Details of the clinical trial that prompted the Nigerian lawsuit against Pfizer are eerily similar to The Constant Gardener, a John le Carré novel-based 2005 film about one couple's fight against a transnational drug company's exploitation of poor Kenyans. The parallel has been widely noted, most eloquently by former New England Journal of Medicine editor Marcia Angell, who reviewed the film in the New York Review of Books.

"The story is based on the premise that a pharmaceutical company would be so threatened by disclosures of its activities that it would have someone killed," wrote Angell. "In fact, many of the practices that so horrified le Carré's heroine are fairly standard and generally well known and accepted."

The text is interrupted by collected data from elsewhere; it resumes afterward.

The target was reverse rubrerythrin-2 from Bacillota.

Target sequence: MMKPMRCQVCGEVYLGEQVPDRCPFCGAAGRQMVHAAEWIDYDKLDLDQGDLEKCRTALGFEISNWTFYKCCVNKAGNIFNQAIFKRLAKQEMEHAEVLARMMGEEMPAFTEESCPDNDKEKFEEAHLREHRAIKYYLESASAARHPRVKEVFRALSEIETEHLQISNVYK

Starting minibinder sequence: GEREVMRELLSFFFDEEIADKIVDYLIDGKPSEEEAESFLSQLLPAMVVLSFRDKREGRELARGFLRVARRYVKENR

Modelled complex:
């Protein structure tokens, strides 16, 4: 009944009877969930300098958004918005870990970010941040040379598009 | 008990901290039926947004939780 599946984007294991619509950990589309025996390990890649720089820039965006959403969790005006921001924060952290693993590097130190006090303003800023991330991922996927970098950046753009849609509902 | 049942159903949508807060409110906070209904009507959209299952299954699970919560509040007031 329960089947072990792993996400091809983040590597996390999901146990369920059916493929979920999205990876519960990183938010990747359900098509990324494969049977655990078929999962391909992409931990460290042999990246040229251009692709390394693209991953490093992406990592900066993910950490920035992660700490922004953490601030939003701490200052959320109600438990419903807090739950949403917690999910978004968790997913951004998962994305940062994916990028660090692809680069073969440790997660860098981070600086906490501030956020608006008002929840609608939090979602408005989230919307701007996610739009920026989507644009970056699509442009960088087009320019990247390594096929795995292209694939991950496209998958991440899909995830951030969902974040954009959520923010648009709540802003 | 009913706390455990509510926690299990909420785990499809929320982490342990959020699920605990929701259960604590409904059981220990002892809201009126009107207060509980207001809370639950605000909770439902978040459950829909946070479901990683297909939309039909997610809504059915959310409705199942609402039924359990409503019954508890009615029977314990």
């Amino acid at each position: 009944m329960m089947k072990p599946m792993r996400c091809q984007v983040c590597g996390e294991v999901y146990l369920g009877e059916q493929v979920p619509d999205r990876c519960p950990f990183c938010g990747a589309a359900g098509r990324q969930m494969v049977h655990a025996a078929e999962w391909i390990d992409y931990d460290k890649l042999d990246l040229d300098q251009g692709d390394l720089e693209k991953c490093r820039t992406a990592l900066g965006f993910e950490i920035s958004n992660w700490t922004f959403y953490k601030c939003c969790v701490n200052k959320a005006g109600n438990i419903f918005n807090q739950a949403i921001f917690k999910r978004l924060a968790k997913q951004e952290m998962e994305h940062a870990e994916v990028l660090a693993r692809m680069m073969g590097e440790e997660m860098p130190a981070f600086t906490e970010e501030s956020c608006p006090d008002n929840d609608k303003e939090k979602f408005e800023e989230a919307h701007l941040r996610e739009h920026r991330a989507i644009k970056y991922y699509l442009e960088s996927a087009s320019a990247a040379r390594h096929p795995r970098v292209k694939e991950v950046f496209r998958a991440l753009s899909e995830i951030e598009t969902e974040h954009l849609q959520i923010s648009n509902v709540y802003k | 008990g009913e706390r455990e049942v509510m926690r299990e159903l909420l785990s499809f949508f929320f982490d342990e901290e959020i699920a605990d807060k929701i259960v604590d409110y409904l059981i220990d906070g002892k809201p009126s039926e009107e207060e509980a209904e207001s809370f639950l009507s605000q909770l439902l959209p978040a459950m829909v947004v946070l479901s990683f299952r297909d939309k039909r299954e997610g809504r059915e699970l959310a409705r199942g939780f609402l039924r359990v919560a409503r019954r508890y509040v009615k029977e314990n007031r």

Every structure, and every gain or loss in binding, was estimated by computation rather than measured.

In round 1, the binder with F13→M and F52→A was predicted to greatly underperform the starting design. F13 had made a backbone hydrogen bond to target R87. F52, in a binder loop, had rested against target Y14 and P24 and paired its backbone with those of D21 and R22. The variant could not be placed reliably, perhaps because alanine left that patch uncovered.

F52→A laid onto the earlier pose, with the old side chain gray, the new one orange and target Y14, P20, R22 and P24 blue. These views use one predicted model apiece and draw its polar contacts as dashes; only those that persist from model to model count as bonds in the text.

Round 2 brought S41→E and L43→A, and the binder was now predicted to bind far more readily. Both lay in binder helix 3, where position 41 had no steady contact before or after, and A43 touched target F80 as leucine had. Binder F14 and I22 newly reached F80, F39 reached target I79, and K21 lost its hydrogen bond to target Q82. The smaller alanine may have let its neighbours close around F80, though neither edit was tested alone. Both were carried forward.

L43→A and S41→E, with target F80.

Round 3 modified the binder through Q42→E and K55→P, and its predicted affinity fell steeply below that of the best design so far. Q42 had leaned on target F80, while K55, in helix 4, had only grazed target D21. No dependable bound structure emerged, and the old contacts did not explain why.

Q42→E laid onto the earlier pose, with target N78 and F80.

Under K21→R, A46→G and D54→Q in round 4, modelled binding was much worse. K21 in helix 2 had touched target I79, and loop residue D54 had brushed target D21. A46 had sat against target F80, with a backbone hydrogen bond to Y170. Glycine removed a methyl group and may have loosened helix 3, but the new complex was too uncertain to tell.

She goes on to discuss Pfizer's trial in Kano, then suffering from an epidemic of bacterial meningitis at the same time as Pfizer was seeking FDA approval for a new meningitis drug. Hoping to show that the drug, Trovan, was as effective for children in pill form as traditionally-used fast-acting intravenous antibiotics, Pfizer's doctors gave Trovan to 200 children. A control group received the antibiotic. After two weeks, an equal number had died, suggesting that the new drug worked as well as the old one. Pfizer then asked the FDA to approve Trovan for children with meningitis.

Those are the bare outlines of what happened. But critics such as Médecins Sans Frontières, the Nobel Prize– winning international medical relief organization, charge that this was exactly the sort of study that would not have been permitted in the United States. To these critics, it was unethical to test an experimental drug orally in the midst of an epidemic. The usual treatment for meningitis in such urgent conditions would be intravenous antibiotics. In fact, the Pfizer doctor who organized the study told The Washington Post that antibiotics "would never be used like that in the United States. The standard is IV therapy." It was also charged that there had not been adequate preliminary research into how Trovan is absorbed and metabolized by children or how effective it is against meningitis.

Furthermore, to lessen the pain of injections, the dose of intravenous ceftriaxone given for comparison was much smaller than originally planned. But if the dose of the comparison drug were inadequate, that would make Trovan look better than if it were compared with a full dose of ceftriaxone. Pfizer maintained that the smaller dose was still more than sufficient, but the medical director of Hoffmann-La Roche, the manufacturer of ceftriaxone, was quoted as saying, "A high dose is essential."